Each article starts with a brief I write: a specific argument, a target audience, a tone. One agent — the orchestrator — then runs the whole show. It reads the brief, sequences every other agent in the correct order, handles loops and failures, and writes the final output files. It doesn't write any content itself; it conducts. I run it on Claude Opus, because sequencing a multi-agent pipeline with error handling and retry logic requires strong reasoning. Every other agent is more focused, and runs on a cheaper model matched to the complexity of its task — Sonnet for anything requiring synthesis or extended writing, Haiku for narrower, shorter-output tasks.

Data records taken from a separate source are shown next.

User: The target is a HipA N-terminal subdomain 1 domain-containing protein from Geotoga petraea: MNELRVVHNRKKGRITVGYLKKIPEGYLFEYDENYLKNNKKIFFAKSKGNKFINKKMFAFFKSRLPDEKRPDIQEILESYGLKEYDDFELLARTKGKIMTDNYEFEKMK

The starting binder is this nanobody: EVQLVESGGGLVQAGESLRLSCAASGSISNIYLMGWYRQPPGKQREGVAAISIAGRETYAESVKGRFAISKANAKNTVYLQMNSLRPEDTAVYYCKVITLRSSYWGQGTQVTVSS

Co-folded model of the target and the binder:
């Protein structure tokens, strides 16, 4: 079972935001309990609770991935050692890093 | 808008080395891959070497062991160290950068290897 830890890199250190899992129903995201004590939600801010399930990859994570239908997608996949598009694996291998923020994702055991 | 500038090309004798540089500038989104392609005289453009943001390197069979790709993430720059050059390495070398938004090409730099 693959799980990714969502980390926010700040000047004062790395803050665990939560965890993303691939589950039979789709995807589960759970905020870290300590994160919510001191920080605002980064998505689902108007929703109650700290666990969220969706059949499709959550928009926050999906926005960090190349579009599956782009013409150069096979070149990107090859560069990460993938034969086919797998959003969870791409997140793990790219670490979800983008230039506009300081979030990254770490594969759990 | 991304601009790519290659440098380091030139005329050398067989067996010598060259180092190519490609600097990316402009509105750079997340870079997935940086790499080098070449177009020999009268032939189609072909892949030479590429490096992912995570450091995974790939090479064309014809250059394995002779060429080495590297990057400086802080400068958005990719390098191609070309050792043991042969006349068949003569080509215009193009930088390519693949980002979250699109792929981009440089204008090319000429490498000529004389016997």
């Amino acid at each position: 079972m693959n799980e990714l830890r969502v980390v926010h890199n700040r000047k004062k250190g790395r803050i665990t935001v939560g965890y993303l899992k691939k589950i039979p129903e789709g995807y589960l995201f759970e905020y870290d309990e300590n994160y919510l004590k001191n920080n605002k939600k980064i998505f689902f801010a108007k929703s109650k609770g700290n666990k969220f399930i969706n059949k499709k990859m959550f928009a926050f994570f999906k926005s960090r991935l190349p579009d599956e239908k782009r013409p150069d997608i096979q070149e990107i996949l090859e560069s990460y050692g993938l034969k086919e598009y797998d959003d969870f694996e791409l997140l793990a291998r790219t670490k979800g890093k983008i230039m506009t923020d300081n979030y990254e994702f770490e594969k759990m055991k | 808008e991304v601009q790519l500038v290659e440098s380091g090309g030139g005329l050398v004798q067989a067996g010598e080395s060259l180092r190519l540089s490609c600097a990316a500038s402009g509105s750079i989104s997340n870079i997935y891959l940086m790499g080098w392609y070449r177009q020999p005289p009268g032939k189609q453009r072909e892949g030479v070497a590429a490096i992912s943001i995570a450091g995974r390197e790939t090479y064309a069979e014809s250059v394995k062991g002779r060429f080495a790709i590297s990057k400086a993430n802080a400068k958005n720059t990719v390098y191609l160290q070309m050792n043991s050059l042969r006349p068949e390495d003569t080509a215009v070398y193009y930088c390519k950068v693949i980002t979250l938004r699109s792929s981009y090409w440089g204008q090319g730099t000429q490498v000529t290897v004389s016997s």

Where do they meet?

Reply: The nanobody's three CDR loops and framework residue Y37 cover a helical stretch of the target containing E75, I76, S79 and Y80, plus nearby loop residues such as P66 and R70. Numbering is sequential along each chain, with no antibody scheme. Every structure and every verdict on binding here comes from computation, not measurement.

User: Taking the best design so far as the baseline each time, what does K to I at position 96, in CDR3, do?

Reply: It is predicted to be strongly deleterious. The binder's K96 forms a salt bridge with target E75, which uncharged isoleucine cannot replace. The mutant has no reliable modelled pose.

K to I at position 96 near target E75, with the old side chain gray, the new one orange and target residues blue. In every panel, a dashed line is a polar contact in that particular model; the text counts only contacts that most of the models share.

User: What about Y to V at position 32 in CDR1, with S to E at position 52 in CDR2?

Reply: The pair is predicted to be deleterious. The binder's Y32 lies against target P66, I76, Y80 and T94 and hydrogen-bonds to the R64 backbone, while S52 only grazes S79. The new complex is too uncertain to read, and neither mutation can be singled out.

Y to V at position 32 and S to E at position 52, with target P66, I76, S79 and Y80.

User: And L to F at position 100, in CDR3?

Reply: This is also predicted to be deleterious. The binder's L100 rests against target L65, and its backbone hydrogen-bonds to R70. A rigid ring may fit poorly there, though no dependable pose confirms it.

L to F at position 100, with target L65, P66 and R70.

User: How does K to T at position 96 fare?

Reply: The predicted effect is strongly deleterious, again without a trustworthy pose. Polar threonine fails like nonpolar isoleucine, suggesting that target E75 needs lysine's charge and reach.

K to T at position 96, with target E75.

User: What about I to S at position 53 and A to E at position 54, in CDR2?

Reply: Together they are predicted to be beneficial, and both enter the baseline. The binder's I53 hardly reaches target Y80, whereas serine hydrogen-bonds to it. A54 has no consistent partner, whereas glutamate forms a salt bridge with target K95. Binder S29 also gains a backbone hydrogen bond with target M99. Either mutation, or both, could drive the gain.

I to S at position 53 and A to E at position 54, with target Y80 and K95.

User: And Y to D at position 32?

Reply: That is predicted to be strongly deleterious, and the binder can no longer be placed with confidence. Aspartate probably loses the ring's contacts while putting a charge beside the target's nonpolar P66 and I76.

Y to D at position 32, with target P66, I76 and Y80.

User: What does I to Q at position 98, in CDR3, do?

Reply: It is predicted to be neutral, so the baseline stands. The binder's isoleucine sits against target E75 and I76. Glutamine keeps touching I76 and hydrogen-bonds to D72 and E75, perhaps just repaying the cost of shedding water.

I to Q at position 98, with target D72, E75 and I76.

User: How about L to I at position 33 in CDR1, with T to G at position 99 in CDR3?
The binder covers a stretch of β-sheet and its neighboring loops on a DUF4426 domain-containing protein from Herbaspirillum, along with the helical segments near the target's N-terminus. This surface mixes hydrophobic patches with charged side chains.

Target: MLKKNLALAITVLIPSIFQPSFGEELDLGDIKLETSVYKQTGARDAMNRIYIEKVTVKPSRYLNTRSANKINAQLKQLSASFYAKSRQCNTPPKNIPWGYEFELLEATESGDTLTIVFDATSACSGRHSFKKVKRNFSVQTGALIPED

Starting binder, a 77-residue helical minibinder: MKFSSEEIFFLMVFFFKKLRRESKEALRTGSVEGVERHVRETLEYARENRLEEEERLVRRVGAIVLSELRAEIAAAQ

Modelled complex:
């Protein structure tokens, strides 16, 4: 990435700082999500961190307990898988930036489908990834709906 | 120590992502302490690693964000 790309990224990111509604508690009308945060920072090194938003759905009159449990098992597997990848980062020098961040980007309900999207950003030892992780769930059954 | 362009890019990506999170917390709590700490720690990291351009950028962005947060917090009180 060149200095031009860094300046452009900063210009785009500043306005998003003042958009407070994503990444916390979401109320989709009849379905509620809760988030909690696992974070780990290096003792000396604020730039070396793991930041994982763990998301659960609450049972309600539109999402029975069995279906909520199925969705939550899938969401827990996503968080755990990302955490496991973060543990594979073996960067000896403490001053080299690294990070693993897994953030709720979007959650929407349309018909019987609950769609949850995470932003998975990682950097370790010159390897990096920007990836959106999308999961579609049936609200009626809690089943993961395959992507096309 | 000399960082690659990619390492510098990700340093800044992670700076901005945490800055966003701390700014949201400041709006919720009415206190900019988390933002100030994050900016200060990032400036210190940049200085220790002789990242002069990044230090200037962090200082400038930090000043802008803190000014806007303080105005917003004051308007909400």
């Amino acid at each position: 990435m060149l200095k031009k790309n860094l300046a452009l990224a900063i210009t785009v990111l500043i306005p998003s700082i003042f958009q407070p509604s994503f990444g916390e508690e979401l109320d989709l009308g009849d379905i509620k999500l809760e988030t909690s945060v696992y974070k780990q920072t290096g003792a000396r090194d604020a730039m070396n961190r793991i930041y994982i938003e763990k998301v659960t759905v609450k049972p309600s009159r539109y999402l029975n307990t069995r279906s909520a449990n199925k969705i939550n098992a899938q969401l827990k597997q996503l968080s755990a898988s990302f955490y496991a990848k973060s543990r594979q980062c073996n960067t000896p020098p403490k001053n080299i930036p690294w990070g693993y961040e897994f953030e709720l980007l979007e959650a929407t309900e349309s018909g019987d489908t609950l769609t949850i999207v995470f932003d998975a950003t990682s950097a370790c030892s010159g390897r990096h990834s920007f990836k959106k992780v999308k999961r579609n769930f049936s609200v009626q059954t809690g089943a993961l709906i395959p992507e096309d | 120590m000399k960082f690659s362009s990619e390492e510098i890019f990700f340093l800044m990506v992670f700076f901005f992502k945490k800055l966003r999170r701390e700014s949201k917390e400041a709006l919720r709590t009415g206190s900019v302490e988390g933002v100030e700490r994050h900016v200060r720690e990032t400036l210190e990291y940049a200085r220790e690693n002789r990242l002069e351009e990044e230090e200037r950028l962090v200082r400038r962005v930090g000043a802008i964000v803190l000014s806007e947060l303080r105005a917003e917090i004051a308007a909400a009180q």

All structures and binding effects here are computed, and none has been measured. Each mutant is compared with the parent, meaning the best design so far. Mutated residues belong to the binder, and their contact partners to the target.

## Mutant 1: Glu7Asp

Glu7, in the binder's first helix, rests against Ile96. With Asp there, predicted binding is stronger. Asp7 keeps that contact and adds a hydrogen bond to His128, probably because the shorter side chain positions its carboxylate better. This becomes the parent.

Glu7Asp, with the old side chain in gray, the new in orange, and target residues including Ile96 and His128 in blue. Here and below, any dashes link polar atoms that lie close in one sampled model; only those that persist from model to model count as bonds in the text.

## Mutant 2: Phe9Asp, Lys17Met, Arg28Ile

The key design decision is that agents don't share context. The research challenger gets the research pack but not the brief. The article challenger gets the draft but not the research. I designed it this way deliberately: if an agent can see the intent behind the work, it grades on intent rather than execution, and the challenge becomes worthless. Isolation is what makes the challenge real.
The cartoon is the one exception. The image is generated via a local MCP server that calls the OpenAI API — specifically gpt-image-1 — because that's currently where the best editorial cartoon output comes from. The orchestrator builds the image prompt and returns it to the main session, because the MCP image tool is only available at the top level, not inside subagents.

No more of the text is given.